“Since this law came into effect starting July 1, we’ve removed over 80,000 packages from around the state.”
By Mitch Perry, Florida Phoenix
The hemp industry in Florida—concerned about its livelihood—sighed with relief earlier this year when lawmakers ditched a proposal to limit the amount of THC in hemp-derived products.
Now, sponsors of that legislation–Polk County Republican Colleen Burton in the Senate and Manatee County Republican Will Robinson in the House—hinted Wednesday that they may revisit the hemp limits in the 2024 legislative session.
“This summer we were hoping to see a reenactment of the Farm Bill at the federal level and perhaps change the definition related to hemp,” Burton said while speaking at a roundtable discussion at Tampa General Hospital.
She was there with Agriculture Commissioner Wilton Simpson (R) to discuss the state’s efforts to protect children from high-potency hemp products. “We were waiting to see that happen, but it [the farm bill] hasn’t happened.”
Industry officials have speculated that the federal government could reregulate hemp in the next reauthorization of the Farm Bill, which is supposed to happen this year—but Congress isn’t close to coming to terms on such legislation.
“We’re hopeful that Congress can pass something regarding an update on the Farm Bill,” Robinson said. “But we’re not confident of that, so we may be looking at additional Florida legislation to see if we can help fill in some of these gaps.”
The 2018 U.S. Farm Bill legalized hemp in the United States and set off the introduction of intoxicating hemp-derived cannabinoids like Delta-8 into the general population. Delta-8 is a product that has psychoactive and intoxicating effects, says the FDA, though those who have consumed it say that it provides a lighter and more relaxed feeling and is ideal for those who don’t want to get high from medical cannabis. It’s sold in smoke and CBD stores throughout the state.
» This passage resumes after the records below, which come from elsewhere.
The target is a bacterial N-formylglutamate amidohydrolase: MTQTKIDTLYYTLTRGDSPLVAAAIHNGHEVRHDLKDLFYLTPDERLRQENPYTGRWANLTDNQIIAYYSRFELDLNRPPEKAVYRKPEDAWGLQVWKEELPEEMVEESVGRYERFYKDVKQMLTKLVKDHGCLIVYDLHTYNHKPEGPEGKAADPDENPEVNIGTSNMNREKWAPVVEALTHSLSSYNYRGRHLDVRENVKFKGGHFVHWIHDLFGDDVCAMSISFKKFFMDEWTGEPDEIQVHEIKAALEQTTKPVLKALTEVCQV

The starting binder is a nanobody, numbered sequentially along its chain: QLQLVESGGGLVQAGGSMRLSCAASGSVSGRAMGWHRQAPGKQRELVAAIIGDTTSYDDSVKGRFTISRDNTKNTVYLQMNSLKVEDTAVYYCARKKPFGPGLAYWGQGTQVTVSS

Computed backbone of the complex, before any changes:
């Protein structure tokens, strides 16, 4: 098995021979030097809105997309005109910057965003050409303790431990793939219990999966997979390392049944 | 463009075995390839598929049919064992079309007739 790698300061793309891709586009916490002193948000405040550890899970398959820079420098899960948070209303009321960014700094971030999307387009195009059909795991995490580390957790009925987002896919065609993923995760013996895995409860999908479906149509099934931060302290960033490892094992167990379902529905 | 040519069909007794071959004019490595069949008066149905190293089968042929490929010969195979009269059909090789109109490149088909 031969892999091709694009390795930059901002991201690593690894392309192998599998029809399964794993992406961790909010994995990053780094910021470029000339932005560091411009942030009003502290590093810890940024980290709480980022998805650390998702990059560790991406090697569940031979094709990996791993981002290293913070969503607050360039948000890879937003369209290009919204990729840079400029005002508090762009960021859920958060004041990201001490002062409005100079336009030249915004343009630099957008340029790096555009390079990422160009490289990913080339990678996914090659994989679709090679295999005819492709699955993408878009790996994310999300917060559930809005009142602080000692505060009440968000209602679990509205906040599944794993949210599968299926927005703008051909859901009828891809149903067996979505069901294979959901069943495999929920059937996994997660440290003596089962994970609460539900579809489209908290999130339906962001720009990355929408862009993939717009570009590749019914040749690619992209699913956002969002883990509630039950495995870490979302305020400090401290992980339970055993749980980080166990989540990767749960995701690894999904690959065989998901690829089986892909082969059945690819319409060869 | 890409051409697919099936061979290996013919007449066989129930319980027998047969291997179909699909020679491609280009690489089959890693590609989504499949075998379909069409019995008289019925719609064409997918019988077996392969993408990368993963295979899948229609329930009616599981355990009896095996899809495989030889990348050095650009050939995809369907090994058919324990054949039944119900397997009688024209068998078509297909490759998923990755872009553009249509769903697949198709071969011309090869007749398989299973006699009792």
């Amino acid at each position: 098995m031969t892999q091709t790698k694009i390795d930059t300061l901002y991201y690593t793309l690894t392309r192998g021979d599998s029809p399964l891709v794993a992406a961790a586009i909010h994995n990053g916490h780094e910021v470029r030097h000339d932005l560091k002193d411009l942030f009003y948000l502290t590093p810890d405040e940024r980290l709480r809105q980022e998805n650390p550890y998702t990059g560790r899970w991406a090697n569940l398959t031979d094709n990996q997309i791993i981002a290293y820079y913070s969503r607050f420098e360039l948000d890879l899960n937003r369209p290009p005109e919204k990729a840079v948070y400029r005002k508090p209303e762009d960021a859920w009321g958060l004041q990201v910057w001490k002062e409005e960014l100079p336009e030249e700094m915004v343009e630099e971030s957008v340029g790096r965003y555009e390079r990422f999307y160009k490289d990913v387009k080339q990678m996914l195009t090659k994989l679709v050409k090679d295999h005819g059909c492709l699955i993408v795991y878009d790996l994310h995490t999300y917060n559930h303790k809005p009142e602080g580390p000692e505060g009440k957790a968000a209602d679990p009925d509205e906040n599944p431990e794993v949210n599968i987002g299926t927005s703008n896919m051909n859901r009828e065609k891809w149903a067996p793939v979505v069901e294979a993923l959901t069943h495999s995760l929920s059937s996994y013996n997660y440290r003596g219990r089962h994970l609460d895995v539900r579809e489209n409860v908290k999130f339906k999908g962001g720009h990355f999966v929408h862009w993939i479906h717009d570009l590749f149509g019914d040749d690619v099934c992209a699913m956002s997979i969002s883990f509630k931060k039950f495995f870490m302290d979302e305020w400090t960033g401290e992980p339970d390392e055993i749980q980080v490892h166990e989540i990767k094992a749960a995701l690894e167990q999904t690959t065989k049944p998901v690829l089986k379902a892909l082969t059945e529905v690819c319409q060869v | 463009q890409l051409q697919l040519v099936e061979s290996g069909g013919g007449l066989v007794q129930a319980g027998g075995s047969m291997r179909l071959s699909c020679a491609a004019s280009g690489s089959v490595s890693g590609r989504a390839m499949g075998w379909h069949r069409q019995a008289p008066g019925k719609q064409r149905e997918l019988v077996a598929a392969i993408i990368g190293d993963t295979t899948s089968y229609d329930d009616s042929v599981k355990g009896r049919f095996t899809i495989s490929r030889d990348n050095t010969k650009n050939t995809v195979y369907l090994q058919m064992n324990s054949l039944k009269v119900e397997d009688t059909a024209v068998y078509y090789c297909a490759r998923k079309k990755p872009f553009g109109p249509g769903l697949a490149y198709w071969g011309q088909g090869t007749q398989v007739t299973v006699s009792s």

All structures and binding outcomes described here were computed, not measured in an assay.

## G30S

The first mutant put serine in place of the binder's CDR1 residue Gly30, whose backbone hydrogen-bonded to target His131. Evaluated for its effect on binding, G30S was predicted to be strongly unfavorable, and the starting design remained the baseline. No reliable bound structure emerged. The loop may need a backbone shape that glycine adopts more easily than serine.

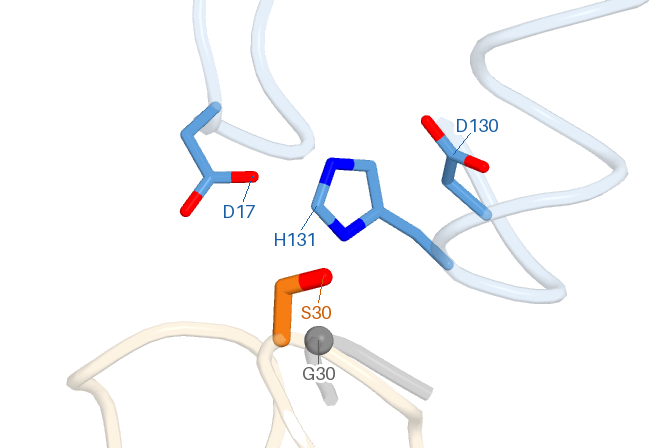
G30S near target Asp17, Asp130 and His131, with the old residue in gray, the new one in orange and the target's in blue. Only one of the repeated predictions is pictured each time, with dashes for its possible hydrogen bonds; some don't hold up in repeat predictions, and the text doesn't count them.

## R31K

Since it has come on the market, nearly half of all state legislatures around the country have either regulated its use or outright banned the product.
The bill that Robinson and Burton sponsored during the 2023 session originally would have limited the amount of THC (the main psychoactive compound in cannabis) in hemp products, but it faced a fierce pushback from members from the hemp industry as well as regular Floridians who say they rely on the product to deal with physical pain.
For example, in the House, the bill set THC limits not to exceed 5 milligrams per serving or 50 milligrams per package and prohibit those products to anyone under the age of 21.
Ultimately, the bill sponsors removed the provision that would limit the THC amounts.
“We just ran out of time,” Robinson told the Phoenix on Wednesday. “We had to get it through the final committee hearing [and] we had 80 percent of the bill that everyone…voted for and could agree on, so let’s take care of that piece, which we did. That allows Commissioner Simpson and his office to do the great work that they’re doing right now. And we may revisit that piece of legislation later.”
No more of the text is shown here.